Schizophrenia Clinical Trial
Official title:
Bilateral rTMS Clinical Trial for Persistent Auditory Hallucinations Original Study
This trial is designed to determine if administering repetitive transcranial magnetic stimulation (rTMS) simultaneously to two sites in the temporal lobes, one on the left and one on the right, produces greater improvements in "voices" and other symptoms of schizophrenia compared to rTMS given to just one site in the temporal lobes.
This study is an extension of an ongoing clinical trial (ClinicalTrials.gov identifier NCT
00308997) that was initiated in 2006. The primary objective of the ongoing clinical trial
(hereafter called the "parent trial") is to determine efficacy of rTMS in curbing auditory
hallucinations when delivered to a part of the left temporal lobe called Wernicke's area and
a corresponding region in the right temporal lobe. The parent trial appears to show robust
effects for active rTMS compared to effects of sham stimulation. However, observed responses
following active rTMS have often been incomplete. Moreover, in some cases there has been a
subsequent return of symptoms 1 to 6 months after the trial ended.
We consequently have initiated a trial where patients who have participated in the parent
trial and demonstrated an incomplete response or a subsequent return of symptoms may return
to receive additional active rTMS. We hypothesize that efficacy of suppressive rTMS will be
enhanced if directed simultaneously to right/left Wernicke's area (the site used in the
parent trial) as well as to a second site located in the opposite middle temporal cortex.
Roughly half of subjects in the re-enrollment will be randomized to receive active rTMS to
right/left Wernicke's area plus active rTMS to opposite hemisphere middle temporal region,
while half of subjects will be randomized to receive active rTMS to right/left Wernicke's
area plus sham rTMS to opposite hemisphere middle temporal region. The position of the middle
temporal regions will be determined by two recently completed brain imaging studies of
auditory hallucinations suggesting that activation in these sites triggers auditory
hallucinations. The two-position design will allow us to determine if active rTMS delivered
to the middle temporal cortex is superior in amplifying efficacy of active rTMS targeting
Wernicke's area and in reducing auditory hallucinations to sham stimulation to the same site.

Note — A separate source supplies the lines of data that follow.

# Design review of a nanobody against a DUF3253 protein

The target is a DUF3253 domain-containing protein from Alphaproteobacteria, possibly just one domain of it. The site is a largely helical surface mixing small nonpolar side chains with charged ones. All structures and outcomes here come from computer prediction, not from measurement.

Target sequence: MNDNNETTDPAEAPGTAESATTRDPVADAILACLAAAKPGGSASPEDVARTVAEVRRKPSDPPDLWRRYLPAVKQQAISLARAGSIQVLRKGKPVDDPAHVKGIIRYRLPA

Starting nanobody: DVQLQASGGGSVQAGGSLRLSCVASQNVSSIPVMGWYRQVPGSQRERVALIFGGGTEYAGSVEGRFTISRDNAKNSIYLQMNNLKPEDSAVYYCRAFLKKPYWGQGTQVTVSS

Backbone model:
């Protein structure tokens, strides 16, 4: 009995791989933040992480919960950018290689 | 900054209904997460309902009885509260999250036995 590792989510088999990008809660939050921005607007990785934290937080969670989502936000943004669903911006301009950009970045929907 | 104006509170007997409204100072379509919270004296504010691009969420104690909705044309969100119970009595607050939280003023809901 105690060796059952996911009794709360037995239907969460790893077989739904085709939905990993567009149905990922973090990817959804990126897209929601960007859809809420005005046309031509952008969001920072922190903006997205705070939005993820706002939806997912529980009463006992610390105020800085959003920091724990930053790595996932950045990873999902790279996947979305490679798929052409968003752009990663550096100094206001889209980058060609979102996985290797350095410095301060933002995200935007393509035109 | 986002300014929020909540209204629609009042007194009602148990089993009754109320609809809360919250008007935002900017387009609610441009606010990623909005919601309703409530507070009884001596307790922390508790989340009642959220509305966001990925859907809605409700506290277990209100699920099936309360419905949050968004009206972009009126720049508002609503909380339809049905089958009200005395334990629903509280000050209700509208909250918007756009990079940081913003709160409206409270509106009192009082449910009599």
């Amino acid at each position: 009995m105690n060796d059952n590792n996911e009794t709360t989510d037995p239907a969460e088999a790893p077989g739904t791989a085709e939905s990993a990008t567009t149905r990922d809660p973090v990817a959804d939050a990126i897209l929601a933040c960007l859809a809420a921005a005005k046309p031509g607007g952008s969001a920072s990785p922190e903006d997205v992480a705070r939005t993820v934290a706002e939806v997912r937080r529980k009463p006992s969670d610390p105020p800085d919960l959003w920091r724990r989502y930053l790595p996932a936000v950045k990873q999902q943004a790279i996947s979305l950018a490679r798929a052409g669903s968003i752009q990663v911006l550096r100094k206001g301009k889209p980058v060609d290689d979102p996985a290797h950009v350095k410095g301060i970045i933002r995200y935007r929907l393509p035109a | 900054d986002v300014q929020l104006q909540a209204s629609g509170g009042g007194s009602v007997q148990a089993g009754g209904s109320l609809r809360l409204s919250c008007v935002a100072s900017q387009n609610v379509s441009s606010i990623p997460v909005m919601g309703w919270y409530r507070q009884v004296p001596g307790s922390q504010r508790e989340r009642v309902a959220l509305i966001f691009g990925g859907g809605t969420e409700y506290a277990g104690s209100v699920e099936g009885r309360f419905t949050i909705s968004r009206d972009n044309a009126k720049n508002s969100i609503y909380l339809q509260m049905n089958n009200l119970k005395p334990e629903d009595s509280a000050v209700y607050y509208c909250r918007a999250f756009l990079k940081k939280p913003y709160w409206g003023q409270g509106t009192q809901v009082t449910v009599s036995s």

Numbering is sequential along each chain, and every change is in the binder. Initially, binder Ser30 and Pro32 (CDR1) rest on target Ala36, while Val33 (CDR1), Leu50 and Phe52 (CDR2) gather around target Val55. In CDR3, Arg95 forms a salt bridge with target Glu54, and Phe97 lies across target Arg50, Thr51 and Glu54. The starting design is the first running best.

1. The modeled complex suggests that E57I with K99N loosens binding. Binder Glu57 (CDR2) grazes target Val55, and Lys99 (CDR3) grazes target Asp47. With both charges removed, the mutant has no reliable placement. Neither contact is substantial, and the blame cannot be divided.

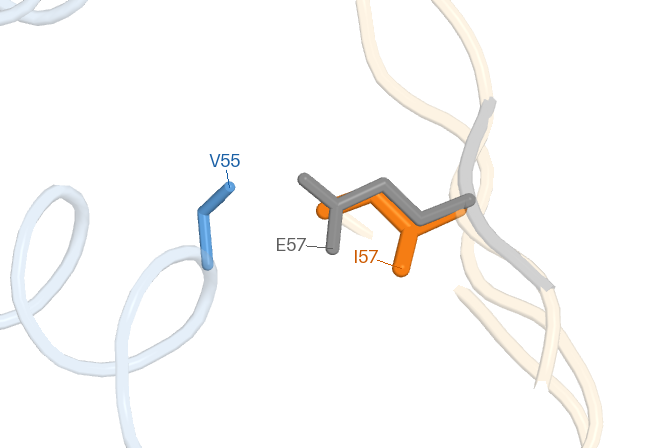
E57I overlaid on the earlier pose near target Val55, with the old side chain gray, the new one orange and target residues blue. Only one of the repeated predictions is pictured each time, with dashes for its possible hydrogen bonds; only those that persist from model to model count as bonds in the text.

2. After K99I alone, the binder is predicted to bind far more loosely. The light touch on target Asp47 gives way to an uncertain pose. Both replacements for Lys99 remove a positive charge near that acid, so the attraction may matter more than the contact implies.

The re-enrollment protocol will utilize two rTMS devices simultaneously where one directly
triggers the other.
This study record has been amended to remove a third arm that was added in 2012. The third
arm described was not actually a comparative arm, but rather an added objective with a
different study population. Dr. Ralph Hoffman unexpectedly passed away while this study was
being conducted. This study has been submitted as a separate study (NCT04548622) where the
summarized study results of the terminated study will be presented.